Crop Pest Management Using AI in Somalia
Challenge Background
Somalia, a nation nestled in the Horn of Africa, is characterized by diverse geography, encompassing coastal plains, highlands, and arid desert regions. With a total of 8.9 million hectares of arable land, agriculture has been the cornerstone of its economy and an intrinsic part of Somali culture for generations.

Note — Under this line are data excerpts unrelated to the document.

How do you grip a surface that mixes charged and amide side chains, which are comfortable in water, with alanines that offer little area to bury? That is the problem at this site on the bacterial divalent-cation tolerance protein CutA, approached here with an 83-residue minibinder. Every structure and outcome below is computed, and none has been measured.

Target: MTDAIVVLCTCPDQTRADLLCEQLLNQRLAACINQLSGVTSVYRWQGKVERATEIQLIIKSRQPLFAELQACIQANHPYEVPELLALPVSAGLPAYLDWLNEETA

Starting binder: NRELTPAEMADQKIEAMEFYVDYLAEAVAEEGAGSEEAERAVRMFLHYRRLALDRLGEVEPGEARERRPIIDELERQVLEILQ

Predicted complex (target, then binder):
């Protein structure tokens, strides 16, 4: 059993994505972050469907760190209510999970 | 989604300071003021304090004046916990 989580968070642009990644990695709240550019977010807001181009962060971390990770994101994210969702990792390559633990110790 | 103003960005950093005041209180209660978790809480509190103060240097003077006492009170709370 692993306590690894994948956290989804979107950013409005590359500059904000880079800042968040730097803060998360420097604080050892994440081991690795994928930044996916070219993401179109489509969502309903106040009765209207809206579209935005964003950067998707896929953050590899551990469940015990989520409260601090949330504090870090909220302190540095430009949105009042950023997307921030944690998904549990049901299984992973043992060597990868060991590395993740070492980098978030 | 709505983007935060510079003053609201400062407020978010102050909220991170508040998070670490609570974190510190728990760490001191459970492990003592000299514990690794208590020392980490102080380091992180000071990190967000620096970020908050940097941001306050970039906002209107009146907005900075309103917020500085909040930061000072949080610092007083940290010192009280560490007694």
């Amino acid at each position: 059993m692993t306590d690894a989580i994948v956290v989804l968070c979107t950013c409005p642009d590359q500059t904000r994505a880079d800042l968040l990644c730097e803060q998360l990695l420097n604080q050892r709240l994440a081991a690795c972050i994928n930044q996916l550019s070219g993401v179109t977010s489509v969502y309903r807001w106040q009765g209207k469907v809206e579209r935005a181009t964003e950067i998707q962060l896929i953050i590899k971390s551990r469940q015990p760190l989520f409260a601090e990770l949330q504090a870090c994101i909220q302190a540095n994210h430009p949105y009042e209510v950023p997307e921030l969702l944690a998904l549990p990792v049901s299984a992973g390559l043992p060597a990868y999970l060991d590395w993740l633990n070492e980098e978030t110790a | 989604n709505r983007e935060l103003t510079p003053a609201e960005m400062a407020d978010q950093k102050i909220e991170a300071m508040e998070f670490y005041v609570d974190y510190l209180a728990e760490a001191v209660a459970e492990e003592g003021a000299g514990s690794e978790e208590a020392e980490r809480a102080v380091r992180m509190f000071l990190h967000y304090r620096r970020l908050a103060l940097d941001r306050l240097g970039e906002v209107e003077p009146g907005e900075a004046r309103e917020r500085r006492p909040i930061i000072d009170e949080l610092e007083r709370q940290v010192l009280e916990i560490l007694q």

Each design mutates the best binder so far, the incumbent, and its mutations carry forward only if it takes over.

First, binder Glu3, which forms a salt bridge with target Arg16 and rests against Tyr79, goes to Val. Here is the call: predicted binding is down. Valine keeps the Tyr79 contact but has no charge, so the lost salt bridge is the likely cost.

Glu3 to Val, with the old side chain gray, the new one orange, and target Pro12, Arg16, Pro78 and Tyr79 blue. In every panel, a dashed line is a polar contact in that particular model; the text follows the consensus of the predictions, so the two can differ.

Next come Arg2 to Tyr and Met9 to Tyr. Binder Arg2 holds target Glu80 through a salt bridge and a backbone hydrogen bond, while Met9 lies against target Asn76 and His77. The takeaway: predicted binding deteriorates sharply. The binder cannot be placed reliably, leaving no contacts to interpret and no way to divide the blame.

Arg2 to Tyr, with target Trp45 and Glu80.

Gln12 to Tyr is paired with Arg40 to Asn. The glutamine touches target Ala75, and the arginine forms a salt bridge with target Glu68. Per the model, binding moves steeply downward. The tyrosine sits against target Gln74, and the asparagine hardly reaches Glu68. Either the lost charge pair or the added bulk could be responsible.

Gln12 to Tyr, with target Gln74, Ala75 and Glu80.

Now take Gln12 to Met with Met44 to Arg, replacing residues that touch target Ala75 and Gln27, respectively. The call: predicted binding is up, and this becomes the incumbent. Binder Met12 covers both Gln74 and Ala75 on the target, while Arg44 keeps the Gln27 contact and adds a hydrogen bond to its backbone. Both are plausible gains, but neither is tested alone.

Traditional practices such as subsistence farming and nomadic pastoralism have sustained communities, while cash crops and livestock have played pivotal roles in generating revenue.

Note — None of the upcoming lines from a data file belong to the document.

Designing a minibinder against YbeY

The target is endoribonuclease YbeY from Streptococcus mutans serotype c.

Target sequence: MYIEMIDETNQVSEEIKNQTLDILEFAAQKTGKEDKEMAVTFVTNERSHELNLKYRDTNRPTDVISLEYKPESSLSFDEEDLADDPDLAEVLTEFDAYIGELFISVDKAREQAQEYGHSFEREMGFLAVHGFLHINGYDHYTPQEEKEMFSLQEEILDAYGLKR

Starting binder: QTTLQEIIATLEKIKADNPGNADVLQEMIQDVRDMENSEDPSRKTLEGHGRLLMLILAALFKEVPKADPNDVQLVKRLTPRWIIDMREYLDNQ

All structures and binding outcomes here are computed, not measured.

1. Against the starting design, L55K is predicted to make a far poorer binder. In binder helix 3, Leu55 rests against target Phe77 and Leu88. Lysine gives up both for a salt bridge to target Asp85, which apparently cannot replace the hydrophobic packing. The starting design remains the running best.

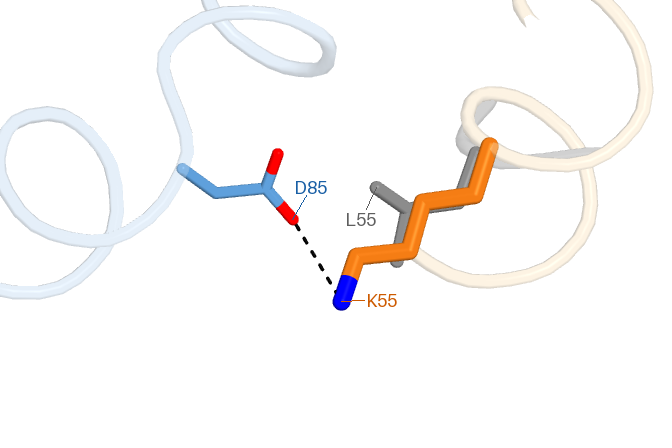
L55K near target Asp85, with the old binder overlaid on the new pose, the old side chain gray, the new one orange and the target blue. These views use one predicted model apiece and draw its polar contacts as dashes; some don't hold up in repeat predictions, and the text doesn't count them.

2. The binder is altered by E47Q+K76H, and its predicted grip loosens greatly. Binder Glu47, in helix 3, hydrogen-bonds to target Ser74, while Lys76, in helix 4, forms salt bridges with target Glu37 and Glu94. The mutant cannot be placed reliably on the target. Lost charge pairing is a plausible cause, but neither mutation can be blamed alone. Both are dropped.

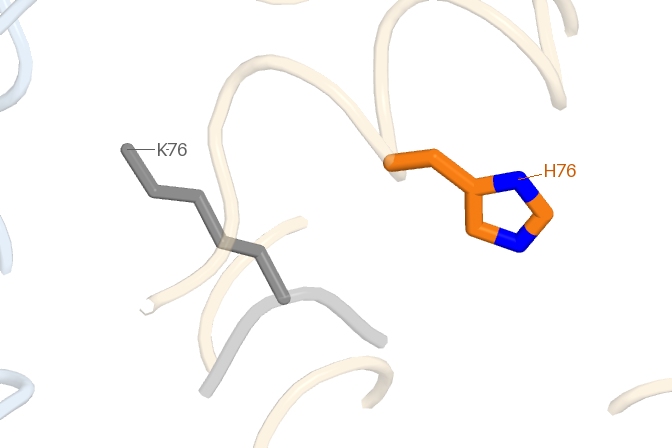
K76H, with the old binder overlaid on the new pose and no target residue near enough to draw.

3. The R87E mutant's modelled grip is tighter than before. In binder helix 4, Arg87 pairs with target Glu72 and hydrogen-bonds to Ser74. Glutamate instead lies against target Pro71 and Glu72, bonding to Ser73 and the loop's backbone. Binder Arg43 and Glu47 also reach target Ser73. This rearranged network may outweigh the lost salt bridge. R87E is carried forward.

According to The United Nations Food and Agriculture Organization, Somalia produced approximately $56.1 million worth of Bananas, Grapefruits, Sesame seeds, and Lemons in 2021.
The periodic overflow of the Juba and Shabelle rivers has had a profound impact on Somali farmers and their produce, exacerbating the susceptibility of crops to pests and pathogens. The river's flooding disrupts agricultural activities, leading to soil erosion, submergence of fields, and destruction of standing crops.

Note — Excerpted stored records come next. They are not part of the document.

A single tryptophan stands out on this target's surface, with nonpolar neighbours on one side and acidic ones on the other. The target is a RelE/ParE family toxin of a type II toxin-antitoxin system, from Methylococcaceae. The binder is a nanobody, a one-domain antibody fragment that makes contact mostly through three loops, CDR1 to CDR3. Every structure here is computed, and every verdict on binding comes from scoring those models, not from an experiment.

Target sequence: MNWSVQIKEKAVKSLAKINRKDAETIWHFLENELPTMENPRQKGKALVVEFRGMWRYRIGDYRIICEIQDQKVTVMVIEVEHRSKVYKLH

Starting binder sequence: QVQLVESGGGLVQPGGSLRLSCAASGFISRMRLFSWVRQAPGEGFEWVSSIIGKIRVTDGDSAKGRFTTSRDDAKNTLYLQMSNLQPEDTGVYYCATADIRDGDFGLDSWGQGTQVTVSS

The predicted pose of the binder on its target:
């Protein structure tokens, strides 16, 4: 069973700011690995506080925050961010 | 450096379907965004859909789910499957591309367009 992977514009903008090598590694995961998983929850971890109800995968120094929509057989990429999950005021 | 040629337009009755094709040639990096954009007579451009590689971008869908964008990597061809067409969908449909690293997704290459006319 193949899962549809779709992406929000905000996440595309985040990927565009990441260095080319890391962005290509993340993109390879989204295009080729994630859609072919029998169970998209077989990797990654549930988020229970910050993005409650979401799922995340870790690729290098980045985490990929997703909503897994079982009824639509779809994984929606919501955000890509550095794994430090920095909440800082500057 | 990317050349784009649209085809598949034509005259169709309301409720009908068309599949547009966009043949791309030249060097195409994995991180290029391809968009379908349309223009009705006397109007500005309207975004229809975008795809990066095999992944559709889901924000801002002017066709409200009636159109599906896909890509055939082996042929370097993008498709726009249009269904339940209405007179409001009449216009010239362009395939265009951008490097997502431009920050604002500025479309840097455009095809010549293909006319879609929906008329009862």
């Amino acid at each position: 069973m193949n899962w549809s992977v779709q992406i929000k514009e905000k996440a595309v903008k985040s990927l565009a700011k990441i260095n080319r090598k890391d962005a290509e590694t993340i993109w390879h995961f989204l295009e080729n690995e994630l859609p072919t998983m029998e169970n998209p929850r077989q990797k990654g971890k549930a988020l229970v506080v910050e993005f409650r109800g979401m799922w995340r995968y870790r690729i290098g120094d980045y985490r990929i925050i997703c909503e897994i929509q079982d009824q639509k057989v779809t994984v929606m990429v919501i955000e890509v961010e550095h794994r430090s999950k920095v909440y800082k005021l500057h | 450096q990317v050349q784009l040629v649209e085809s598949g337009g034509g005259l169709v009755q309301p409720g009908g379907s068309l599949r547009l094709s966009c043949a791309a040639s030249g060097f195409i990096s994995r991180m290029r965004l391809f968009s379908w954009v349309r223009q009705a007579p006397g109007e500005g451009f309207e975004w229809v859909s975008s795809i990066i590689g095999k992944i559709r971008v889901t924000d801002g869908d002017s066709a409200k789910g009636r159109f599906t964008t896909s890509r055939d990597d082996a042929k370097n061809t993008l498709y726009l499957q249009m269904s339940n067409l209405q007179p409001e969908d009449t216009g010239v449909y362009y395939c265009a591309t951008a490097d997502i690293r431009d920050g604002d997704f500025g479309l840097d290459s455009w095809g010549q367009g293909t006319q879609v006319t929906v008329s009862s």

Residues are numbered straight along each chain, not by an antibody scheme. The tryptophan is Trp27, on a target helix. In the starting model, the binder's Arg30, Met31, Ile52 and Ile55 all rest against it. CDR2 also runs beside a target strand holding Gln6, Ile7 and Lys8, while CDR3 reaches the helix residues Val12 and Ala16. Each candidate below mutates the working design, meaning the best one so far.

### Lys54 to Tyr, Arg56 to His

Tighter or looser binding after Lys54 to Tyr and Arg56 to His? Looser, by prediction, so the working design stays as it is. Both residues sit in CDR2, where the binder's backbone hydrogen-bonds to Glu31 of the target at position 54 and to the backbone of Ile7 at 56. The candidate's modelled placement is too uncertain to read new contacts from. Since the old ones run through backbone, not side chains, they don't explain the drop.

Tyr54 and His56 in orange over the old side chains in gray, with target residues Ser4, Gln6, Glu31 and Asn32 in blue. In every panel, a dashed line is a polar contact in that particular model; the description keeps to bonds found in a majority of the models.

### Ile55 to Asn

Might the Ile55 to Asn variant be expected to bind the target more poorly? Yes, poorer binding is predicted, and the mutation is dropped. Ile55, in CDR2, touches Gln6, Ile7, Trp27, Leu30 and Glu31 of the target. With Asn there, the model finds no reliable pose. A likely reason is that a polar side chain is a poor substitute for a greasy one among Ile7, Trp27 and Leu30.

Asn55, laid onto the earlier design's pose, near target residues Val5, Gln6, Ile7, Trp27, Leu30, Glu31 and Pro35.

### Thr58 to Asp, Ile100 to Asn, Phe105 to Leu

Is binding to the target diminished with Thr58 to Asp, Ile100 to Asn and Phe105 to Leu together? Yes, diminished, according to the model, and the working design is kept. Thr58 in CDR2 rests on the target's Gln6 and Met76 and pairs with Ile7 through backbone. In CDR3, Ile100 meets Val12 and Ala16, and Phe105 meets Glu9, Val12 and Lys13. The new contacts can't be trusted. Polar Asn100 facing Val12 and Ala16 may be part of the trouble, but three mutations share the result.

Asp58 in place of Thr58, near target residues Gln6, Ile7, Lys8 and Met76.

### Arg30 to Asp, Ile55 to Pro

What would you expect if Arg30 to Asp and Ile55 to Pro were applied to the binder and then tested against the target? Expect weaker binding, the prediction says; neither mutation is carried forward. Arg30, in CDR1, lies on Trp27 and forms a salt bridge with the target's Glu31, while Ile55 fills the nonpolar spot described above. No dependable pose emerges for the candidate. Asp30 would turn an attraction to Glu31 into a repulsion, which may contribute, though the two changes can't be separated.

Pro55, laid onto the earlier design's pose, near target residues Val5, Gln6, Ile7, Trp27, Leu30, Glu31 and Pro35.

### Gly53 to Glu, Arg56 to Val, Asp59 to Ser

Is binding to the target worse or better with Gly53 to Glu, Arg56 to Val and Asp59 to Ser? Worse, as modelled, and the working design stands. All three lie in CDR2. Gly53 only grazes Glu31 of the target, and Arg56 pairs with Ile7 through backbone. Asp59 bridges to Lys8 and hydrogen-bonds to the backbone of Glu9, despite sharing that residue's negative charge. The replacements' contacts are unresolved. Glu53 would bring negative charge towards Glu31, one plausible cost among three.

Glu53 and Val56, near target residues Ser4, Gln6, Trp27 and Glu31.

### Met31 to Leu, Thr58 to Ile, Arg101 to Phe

Such disruptions in the agricultural landscape create a favorable environment for pests and pathogens to thrive and spread rapidly. The inundation of farmlands not only damages crops but also disrupts the ecological balance, leaving crops more vulnerable to infestations and diseases. As a consequence, crop yields are significantly affected, posing a severe threat to food security and farmers' livelihoods.
Despite adversities the agricultural sector has faced over the years, Somali farmers have exhibited resilience, utilizing age-old techniques such as rotation grazing, communal grazing, organic fertilizers, animal dung etc to cope with challenges and maintain the significance of agriculture in their lives.
The Problem
The agriculture sector in Somalia faces a convergence of challenges, including recurrent droughts, civil conflicts, and limited infrastructure. The periodic flooding of the Juba and Shabelle rivers compounds these problems, leading to extensive damage to farmlands and susceptibility of crops to pests and pathogens.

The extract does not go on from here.